TRY IT: Among the records, find the lines that hold the string "Bacillota" and return them.

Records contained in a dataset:
:::

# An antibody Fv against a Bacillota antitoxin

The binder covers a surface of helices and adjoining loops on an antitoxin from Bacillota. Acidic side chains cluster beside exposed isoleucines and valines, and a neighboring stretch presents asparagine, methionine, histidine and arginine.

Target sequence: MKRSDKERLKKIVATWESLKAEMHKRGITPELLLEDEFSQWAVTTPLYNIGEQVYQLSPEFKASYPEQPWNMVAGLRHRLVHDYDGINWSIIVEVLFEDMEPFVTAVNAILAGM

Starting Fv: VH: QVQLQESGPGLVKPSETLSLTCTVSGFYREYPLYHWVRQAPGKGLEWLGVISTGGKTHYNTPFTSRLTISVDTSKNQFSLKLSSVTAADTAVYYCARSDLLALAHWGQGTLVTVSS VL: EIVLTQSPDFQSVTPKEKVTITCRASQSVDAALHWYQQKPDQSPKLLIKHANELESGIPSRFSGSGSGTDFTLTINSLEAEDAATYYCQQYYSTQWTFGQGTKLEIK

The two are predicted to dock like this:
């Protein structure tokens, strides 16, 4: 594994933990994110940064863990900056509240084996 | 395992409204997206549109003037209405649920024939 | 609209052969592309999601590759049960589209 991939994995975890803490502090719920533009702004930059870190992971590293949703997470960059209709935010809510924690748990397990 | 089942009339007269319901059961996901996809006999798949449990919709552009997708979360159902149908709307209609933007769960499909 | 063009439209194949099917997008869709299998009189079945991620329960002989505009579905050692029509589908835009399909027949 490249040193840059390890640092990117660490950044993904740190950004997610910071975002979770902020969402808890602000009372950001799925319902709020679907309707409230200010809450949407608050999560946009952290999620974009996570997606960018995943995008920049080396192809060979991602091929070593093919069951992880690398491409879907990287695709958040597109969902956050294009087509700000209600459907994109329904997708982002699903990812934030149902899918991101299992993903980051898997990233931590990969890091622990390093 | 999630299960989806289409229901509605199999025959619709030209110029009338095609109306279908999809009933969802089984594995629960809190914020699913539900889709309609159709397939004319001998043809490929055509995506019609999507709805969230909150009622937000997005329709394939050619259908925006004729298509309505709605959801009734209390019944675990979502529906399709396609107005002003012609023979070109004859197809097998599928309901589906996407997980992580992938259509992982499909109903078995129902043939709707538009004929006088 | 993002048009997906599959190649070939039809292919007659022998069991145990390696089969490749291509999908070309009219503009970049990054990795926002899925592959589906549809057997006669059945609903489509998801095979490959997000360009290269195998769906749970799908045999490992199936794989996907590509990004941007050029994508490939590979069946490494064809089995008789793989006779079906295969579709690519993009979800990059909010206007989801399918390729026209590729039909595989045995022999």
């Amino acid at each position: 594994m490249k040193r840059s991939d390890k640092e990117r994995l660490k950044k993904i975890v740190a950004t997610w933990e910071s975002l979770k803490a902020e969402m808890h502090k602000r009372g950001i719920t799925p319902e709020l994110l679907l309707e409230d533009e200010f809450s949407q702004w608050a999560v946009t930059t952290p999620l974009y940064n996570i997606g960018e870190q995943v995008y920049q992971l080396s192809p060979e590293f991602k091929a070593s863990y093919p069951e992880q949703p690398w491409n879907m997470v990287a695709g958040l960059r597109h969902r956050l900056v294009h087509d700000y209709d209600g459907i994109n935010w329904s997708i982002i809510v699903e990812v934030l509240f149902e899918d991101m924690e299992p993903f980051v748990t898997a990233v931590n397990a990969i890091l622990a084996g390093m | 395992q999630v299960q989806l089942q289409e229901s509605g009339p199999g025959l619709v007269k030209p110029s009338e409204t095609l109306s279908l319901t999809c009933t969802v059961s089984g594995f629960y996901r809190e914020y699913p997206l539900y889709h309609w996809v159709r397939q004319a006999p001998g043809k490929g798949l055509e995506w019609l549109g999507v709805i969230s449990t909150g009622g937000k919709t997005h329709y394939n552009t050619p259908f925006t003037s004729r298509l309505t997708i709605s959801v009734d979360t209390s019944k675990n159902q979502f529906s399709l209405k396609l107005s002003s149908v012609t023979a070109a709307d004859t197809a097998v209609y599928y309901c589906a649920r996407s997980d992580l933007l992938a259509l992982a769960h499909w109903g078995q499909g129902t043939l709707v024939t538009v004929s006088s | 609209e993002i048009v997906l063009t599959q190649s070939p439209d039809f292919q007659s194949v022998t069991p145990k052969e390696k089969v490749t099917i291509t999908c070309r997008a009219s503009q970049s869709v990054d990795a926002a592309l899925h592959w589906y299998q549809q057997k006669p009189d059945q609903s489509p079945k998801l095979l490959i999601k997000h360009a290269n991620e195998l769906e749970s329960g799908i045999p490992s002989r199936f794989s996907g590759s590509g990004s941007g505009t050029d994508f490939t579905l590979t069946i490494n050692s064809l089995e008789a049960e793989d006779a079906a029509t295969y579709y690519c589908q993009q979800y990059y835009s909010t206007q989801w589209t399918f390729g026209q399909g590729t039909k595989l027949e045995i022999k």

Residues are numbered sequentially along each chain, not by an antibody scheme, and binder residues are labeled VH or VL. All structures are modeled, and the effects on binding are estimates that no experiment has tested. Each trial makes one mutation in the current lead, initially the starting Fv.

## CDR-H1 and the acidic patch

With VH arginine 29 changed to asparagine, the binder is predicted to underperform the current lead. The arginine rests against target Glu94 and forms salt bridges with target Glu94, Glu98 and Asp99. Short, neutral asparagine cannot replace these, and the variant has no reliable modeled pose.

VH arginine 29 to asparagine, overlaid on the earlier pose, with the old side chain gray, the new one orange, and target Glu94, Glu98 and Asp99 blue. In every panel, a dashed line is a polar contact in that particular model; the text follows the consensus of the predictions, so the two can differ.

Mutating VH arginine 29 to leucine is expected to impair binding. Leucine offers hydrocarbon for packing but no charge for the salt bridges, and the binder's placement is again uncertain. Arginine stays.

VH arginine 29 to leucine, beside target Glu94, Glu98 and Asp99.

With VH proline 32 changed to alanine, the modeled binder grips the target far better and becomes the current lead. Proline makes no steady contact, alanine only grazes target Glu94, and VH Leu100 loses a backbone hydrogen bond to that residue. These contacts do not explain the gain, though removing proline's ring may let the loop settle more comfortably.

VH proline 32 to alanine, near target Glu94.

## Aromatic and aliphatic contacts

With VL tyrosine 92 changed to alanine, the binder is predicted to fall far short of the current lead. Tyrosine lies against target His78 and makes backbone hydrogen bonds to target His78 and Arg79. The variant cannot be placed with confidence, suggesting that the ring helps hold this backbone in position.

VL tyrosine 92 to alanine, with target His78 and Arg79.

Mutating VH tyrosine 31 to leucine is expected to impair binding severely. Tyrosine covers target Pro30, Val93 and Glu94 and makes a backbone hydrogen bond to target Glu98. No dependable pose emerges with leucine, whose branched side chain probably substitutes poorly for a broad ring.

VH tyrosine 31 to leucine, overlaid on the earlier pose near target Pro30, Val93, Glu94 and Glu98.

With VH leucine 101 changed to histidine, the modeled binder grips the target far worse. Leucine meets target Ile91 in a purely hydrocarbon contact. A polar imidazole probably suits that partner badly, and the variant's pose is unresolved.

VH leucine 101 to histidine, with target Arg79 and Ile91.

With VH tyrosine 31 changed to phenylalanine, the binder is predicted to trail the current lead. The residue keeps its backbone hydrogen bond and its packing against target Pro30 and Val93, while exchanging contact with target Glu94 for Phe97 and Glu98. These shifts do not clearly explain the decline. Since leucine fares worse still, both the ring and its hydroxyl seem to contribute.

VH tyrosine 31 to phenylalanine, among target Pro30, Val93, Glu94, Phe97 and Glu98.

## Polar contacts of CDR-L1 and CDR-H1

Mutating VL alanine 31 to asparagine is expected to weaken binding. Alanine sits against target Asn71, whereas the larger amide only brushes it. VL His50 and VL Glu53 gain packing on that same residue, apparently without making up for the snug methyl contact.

:::

WORKED SOLUTION:
# An antibody Fv against a Bacillota antitoxin
The binder covers a surface of helices and adjoining loops on an antitoxin from Bacillota. Acidic side chains cluster beside exposed isoleucines and valines, and a neighboring stretch presents asparagine, methionine, histidine and arginine.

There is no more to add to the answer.